The Simon laboratory studies the innate immune mechanisms governing inflammation and infection. Our laboratory develops technologies to delve the force and molecular dynamics by which neutrophils and monocytes recruit to inflamed endothelium and respond to tissue insult. Imaging technologies are developed to delve the multistep sequence by which leukocytes roll-arrest and transmigrate to a site of acute inflammatory tissue insult. Our strategy is to mimic the hydrodynamic shear, chemokine gradients, and adhesion molecule presentation using recombinant protein substrates and endothelial monolayers in microfluidic based lab-on-a-chip devices that enable experiments to be performed in reduced systems accessible to real-time observation.

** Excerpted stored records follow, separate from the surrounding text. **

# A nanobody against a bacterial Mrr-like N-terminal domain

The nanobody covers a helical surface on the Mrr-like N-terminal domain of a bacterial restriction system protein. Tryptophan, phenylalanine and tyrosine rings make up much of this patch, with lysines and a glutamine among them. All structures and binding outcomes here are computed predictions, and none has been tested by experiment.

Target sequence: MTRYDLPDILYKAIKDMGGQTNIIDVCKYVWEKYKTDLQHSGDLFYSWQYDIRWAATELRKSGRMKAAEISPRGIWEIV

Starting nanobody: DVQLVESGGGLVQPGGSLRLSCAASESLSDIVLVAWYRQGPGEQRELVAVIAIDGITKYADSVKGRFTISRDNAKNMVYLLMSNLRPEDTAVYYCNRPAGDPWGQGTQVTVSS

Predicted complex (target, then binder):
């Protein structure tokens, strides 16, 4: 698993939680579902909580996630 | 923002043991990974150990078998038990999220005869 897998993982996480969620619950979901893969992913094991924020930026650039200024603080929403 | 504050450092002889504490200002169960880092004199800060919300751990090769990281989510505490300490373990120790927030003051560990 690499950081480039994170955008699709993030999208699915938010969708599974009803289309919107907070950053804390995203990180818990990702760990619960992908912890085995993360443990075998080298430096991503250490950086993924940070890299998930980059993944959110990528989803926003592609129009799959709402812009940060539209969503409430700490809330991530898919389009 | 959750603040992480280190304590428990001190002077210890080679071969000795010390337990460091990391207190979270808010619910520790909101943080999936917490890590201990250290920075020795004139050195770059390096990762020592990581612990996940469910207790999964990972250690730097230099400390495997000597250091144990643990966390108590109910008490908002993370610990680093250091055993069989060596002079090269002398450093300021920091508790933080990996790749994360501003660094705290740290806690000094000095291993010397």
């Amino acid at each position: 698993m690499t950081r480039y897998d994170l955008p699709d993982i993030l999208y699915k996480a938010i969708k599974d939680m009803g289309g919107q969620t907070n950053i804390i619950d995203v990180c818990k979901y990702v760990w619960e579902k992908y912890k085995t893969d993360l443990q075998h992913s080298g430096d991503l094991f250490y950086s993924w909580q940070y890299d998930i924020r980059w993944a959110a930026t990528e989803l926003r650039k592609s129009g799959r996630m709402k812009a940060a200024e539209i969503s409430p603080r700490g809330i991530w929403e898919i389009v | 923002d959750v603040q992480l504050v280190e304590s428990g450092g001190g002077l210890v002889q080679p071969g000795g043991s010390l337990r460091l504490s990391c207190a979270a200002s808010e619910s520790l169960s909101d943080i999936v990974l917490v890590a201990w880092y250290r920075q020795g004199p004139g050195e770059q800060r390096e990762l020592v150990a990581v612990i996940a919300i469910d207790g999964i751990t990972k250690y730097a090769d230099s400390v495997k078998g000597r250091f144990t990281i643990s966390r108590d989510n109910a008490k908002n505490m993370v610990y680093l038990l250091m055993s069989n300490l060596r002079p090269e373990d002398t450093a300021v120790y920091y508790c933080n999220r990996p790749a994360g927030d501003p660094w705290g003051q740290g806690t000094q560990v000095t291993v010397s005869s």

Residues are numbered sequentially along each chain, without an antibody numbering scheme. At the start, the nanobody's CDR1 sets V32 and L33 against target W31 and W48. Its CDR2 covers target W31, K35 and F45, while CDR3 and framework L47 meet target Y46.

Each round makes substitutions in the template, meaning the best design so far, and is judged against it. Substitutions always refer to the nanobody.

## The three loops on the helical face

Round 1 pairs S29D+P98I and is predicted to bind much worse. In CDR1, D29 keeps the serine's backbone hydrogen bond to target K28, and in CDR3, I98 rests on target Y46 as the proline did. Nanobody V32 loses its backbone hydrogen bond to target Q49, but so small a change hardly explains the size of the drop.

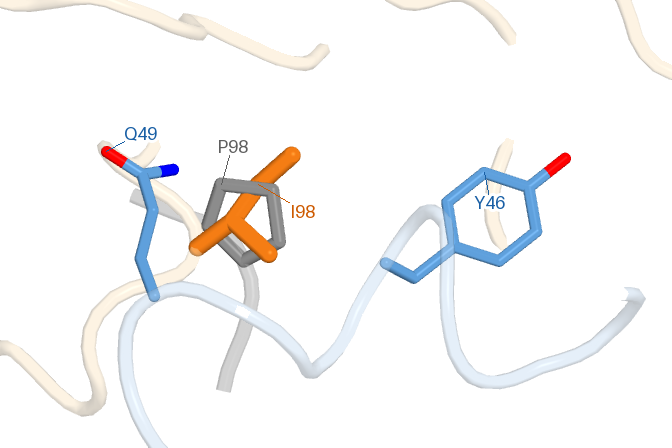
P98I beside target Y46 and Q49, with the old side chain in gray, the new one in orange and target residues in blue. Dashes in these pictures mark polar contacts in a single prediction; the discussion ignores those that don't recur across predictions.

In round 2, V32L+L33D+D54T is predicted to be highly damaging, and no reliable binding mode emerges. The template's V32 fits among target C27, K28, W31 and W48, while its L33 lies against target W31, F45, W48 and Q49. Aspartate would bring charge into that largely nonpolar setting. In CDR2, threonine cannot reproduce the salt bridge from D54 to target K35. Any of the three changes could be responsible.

We are currently studying the neutrophil response to acute inflammatory stimuli and also Staphylococcus aureus bacterial infection that governs the innate immune response. Primary goals are to not only develop translatable strategies to overcome the intractable problem of antibiotic resistant S. aureus skin infections in immunodeficient subjects, but also train bioengineer and immunological scientists in requisite skills.
We have trained dozens of diverse Ph.D. graduates over the past two decades. We foster an inclusive and supportive environment for acquiring skills to pursue successful careers in academics or industry. Through weekly lab meetings and one on one training at the bench, we provide rigorous biomedical training. A hierarchical approach in which postdocs and senior graduate students take on responsibilities of working with newer graduate and undergraduate trainees facilitates a robust learning and working experience.